Effective use of shopper data, combined with additional insights such as proximity to a competitor’s store or shopper lifestyle, allow retailers to target their most loyal and lucrative shoppers with an experience that matters to them, Curran says.
Ken Fenyo, head of consumer markets for consulting firm McKinsey Fast Growth, adds that when developing a customer-centric culture, grocers must start from the top if they want to be effective. Senior executives, led by the CEO, must ensure the organization is delivering value to its customers every day.
Developing relationships with startups
A wide range of technologies are disrupting the grocery industry including mobile, artificial intelligence (AI), virtual reality (VR), augmented reality (AR), the Internet of Things (IoT) and robotics. However, few, if any, grocers have the resources and talent in-house to take advantage of these technologies, Fenyo observes. To better compete, grocers need to build a portfolio of relationships with startups to drive revenue and reduce costs.

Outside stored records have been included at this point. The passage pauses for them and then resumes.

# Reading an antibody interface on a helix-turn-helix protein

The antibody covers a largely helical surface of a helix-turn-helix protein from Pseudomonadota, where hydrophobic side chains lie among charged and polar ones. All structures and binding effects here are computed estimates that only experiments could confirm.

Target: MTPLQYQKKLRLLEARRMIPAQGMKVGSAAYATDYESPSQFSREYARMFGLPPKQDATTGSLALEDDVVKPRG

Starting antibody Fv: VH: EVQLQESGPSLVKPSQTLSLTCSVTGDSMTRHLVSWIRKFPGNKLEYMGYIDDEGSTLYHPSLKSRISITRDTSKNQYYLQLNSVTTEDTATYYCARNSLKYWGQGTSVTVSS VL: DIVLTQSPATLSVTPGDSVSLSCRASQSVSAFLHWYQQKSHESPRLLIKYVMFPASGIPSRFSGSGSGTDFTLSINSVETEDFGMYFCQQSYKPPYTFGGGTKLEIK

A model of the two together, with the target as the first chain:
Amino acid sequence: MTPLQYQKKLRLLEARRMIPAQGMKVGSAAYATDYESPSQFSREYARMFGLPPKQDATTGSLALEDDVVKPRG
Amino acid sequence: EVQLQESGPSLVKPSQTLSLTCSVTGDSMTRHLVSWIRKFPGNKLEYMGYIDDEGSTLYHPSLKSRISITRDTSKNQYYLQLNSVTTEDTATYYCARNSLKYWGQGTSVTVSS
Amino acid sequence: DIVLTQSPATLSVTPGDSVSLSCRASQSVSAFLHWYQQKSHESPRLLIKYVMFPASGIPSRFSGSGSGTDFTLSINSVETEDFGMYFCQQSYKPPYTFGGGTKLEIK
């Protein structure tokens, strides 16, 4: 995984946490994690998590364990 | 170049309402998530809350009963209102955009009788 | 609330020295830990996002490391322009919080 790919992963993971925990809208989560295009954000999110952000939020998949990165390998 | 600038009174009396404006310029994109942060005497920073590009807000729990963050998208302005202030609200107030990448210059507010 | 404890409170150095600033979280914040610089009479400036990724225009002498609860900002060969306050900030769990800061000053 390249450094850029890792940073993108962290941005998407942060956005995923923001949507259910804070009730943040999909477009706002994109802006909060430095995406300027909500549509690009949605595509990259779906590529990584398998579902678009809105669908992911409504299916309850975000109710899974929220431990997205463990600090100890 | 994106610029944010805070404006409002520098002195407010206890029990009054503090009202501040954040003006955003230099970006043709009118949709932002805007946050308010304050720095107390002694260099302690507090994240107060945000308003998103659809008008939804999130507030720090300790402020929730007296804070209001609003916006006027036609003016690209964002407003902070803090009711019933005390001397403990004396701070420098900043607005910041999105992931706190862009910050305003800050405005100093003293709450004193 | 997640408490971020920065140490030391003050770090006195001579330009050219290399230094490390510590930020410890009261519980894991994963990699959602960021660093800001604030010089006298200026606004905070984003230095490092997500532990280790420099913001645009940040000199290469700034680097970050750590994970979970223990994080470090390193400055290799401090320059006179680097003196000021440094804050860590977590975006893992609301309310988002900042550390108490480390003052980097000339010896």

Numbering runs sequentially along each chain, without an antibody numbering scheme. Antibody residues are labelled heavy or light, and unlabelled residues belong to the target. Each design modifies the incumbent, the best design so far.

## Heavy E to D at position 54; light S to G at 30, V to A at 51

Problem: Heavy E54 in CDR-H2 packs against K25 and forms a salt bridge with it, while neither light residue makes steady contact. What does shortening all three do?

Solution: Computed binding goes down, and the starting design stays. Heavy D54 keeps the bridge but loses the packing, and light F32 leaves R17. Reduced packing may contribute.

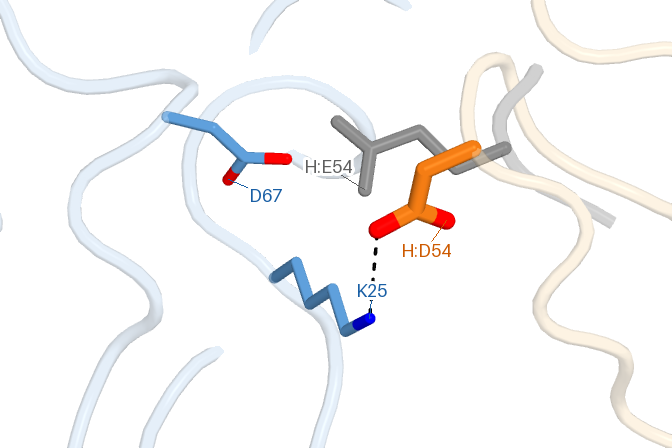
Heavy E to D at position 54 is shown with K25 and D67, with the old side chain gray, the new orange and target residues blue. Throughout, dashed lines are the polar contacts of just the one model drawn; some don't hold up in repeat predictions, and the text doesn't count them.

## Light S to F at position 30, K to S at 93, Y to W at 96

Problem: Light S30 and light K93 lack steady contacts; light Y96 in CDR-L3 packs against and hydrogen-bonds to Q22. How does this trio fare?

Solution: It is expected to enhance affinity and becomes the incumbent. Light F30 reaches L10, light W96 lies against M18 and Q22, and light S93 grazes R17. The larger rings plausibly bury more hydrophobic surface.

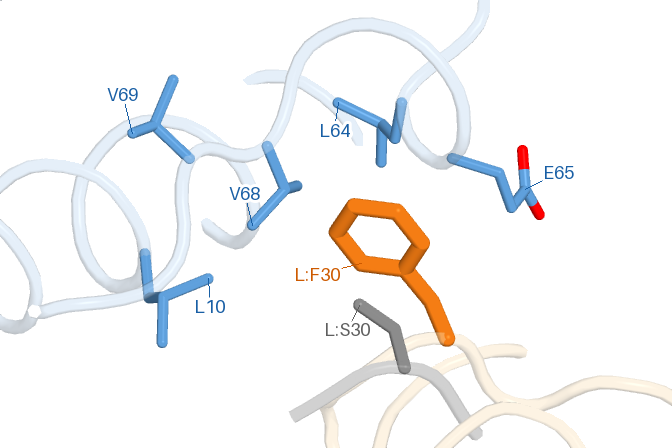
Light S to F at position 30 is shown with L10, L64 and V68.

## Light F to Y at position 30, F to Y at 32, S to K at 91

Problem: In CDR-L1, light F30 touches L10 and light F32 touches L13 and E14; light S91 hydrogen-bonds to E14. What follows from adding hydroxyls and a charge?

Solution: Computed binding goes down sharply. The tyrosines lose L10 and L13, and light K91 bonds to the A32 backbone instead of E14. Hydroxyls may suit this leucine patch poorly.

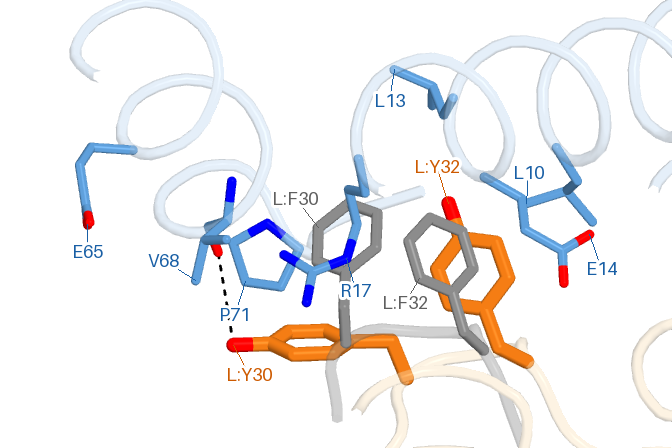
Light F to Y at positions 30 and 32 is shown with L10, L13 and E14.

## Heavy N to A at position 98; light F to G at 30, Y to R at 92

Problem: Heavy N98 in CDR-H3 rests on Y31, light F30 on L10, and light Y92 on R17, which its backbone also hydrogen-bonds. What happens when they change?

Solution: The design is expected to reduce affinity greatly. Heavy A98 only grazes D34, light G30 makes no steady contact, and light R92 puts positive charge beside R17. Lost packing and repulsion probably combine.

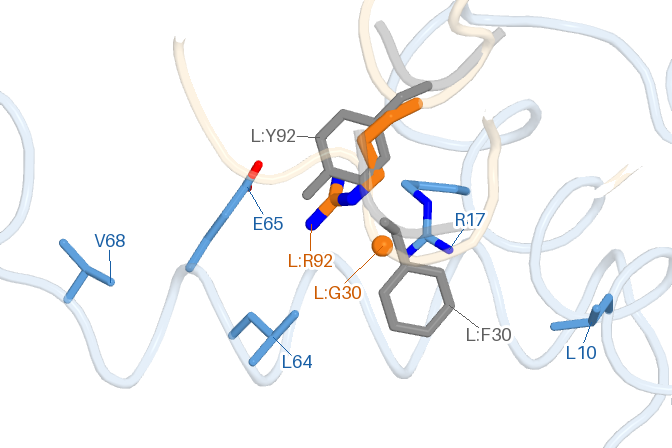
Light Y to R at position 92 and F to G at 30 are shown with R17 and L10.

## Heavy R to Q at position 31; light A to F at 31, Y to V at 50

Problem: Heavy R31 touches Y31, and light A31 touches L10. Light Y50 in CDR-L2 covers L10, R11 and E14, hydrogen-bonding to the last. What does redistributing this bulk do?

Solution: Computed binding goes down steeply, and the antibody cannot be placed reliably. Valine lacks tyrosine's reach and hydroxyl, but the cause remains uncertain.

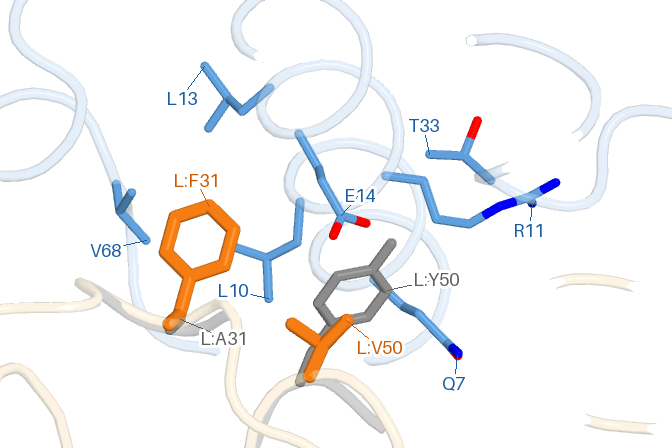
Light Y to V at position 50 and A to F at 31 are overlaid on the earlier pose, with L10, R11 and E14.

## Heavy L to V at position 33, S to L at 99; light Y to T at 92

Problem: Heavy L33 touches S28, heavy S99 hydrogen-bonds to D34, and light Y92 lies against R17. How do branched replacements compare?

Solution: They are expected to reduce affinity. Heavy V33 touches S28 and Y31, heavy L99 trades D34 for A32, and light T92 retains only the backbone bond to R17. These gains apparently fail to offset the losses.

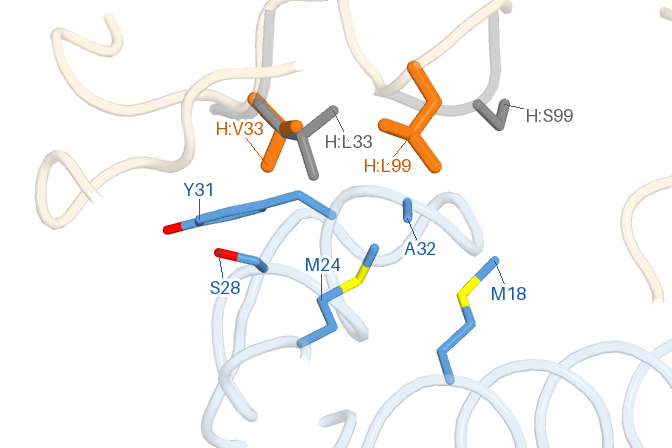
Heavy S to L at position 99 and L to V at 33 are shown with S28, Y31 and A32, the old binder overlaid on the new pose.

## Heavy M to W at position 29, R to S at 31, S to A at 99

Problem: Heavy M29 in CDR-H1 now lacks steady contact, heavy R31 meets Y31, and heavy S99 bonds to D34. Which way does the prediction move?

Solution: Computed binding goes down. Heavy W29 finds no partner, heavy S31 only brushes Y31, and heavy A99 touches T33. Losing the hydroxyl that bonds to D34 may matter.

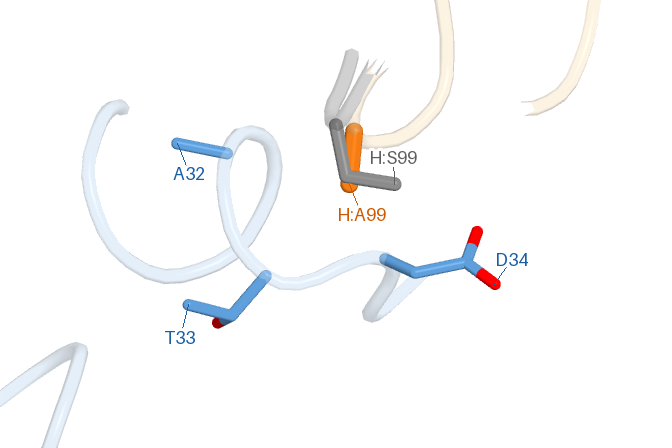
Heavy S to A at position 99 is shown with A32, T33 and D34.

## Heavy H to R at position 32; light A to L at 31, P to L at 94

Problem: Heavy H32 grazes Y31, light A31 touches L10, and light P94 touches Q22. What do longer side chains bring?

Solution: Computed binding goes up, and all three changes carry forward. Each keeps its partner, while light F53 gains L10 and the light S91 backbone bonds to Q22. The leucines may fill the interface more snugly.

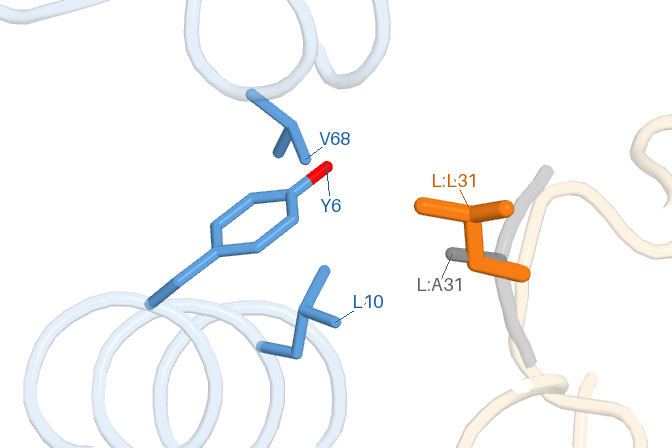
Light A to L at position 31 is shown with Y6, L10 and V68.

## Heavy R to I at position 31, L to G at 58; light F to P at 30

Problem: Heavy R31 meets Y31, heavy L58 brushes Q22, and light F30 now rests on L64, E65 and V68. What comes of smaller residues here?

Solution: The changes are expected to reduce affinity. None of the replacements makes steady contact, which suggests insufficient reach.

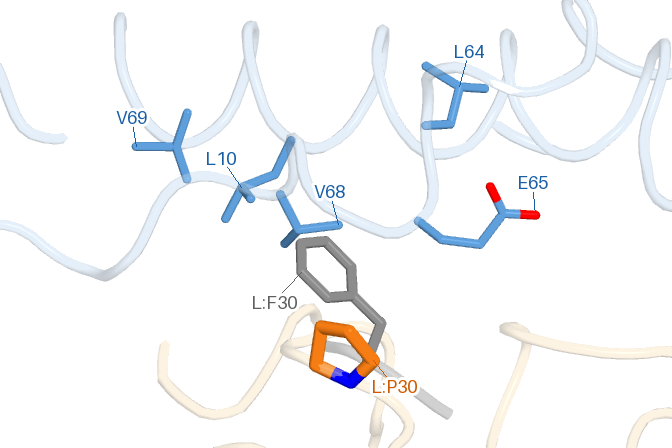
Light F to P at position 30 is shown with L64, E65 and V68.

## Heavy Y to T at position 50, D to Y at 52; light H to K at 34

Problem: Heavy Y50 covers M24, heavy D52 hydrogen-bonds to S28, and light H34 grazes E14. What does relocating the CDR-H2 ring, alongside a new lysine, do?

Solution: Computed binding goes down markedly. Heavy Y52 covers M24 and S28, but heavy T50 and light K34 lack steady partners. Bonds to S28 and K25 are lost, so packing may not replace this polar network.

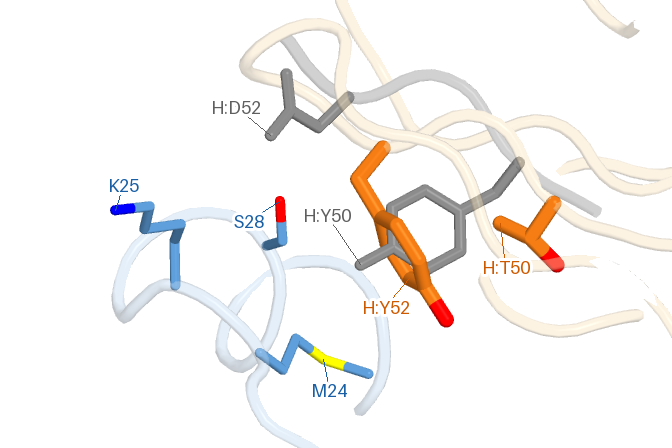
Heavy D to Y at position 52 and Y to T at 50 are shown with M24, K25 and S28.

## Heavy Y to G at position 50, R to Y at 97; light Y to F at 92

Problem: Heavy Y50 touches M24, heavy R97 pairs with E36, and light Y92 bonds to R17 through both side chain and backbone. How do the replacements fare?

“Some of these startup relationships could be focused on near-term needs – for example, partnering with ecommerce companies such as Instacart and Deliv” for a last-mile solution, he says. “Others could be more far-reaching and transformational, such as creating fully automated fulfillment centers leveraging AI and robotics, or using IoT to provide real-time pricing, offers and advice to shoppers in-store.”
Taking a test-and-learn approach
Grocers haven’t typically been fast movers when it comes to developing technology solutions, often taking years to do so. But with the fast pace of change in the industry, they must move much, much faster by adopting a test-and-learn approach to new technology.
Rather than investing in a small handful of large projects, grocers should create and pilot multiple ideas at a time, Fenyo recommends. Whether these pilots are online or in-store, grocers can quickly scale winning concepts and kill or re-engineer ones that aren’t gaining traction.